对于隔代探望权的设立,有人赞同,认为满足了祖辈的探望需求,当前,夫妻离婚后,不少老人见不到孩子;也有人反对,认为隔代探望权范围过大,容易引发矛盾,影响未成年人和直接抚养子女一方的正常生活。还有的意见提出,法律不宜赋予祖父母、外祖父母单独的探望权,建议删除隔代探望权。
争议之中,去年10月21日审议的三审稿,删除了隔代探望权条款。当天,全国人大宪法和法律委员会副主任委员沈春耀在汇报草案修改情况时解释说,鉴于目前各方面对此尚未形成共识,可以考虑暂不在民法典中规定祖父母、外祖父母行使隔代探望权,如与直接抚养子女的一方不能协商一致,可以通过诉讼方式解决。

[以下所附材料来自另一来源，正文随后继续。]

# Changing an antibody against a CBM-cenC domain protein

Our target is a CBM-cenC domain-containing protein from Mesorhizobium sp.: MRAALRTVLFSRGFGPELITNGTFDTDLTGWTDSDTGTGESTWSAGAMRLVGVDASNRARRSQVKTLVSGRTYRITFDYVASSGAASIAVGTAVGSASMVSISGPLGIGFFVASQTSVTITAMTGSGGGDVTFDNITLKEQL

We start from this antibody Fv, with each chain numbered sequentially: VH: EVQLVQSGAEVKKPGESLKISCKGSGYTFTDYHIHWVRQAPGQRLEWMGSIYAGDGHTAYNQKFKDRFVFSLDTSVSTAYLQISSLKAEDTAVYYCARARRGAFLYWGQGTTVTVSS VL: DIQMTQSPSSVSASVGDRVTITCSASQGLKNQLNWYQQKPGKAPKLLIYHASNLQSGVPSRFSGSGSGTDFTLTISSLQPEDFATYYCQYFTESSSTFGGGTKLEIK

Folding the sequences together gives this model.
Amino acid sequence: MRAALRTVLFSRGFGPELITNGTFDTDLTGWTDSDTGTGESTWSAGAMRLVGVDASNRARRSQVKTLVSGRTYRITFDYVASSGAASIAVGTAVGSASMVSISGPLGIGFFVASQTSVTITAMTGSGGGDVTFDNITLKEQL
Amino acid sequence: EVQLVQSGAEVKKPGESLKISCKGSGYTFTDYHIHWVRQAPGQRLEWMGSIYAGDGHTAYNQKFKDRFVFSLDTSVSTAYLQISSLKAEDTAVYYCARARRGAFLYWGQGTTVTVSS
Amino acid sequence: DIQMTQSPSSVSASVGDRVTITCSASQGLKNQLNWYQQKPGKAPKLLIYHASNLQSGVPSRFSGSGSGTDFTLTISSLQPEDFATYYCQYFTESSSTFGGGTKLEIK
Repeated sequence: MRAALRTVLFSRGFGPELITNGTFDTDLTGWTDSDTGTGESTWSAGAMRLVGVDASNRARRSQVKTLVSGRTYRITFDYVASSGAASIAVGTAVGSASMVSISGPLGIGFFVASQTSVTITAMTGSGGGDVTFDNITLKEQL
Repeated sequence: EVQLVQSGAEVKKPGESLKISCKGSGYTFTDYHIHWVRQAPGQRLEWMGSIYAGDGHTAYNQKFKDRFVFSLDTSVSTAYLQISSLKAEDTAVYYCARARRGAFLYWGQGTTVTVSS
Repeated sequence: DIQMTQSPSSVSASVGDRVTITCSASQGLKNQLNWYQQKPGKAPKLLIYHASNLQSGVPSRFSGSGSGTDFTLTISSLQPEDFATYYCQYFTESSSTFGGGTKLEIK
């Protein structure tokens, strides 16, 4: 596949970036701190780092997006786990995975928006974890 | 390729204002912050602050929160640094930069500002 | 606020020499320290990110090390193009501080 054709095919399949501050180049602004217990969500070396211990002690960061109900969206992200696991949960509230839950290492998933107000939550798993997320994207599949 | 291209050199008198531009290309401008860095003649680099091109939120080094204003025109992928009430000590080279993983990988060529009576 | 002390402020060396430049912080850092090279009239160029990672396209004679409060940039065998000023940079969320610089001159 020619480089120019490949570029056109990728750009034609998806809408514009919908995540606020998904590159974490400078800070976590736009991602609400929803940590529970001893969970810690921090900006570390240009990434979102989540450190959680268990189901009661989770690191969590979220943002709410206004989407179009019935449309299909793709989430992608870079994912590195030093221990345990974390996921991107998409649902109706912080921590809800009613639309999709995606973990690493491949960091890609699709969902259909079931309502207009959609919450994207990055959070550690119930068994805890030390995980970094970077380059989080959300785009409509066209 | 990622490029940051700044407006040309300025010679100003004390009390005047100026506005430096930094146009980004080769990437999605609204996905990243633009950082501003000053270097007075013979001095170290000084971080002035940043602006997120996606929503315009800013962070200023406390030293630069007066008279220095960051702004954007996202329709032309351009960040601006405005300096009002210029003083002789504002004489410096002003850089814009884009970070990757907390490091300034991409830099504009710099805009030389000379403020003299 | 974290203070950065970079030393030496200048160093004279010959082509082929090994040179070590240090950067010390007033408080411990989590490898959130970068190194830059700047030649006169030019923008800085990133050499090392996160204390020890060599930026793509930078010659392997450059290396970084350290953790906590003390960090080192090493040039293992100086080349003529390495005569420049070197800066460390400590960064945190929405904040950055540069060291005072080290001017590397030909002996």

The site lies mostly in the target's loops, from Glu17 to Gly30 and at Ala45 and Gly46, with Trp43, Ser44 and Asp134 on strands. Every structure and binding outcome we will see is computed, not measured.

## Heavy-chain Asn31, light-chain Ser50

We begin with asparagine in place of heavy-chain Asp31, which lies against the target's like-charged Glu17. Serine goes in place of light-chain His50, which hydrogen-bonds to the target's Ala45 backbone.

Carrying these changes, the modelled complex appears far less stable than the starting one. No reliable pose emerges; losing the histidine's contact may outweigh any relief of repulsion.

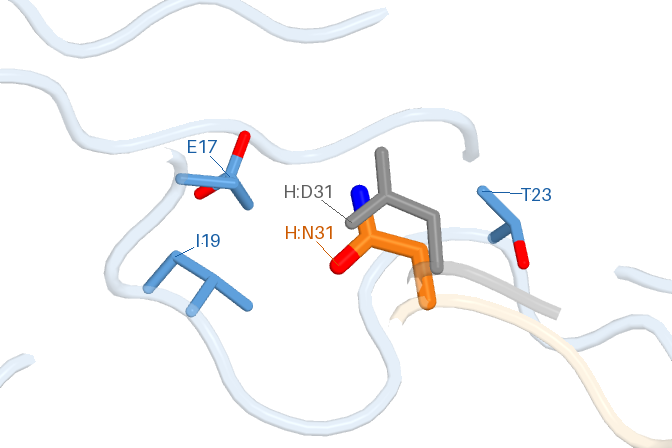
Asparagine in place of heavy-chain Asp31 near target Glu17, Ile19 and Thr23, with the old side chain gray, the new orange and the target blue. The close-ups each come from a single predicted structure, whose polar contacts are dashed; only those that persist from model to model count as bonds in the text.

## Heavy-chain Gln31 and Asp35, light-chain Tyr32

据此,三审稿删除了隔代探望权条款。
不过,仍有委员认为,“隔代探望权”应该恢复。去年10月22日,全国人大常委会会议分组审议三审稿时,委员鲜铁可表示,“这个问题很现实,这一条本来就是对以前婚姻法增加的部分。现在离婚率很高,年轻人离婚之后,老人很想探望孙子女、外孙子女,而另外一方以种种理由不准许探望。这很现实,有分歧,我们不能回避,一删了之有点简单化了。”
鲜铁可认为,不能把离婚后的隔代探望纠纷留待以后诉讼解决,“中国人不愿意诉讼,不愿意打官司,认为打官司是个不好的事情。尤其是老年人也打不起官司,熬不起。”
5 法定结婚年龄是否应下调?
现行婚姻法规定“结婚年龄,男不得早于二十二周岁,女不得早于二十周岁”。对此,去年6月二审民法典婚姻家庭编草案时,部分委员建议下调法定结婚年龄。
委员张苏军当时就提出,法定结婚年龄可调整为男18岁、女18岁。从2013年到2018年,我国连续5年婚姻登记人数逐年下降,带来的直接后果是出生人口下降,老龄化上升。“降低婚龄”不可能直接扭转出生人口下降和老龄化上升的趋势,但这是一个正调节的方向。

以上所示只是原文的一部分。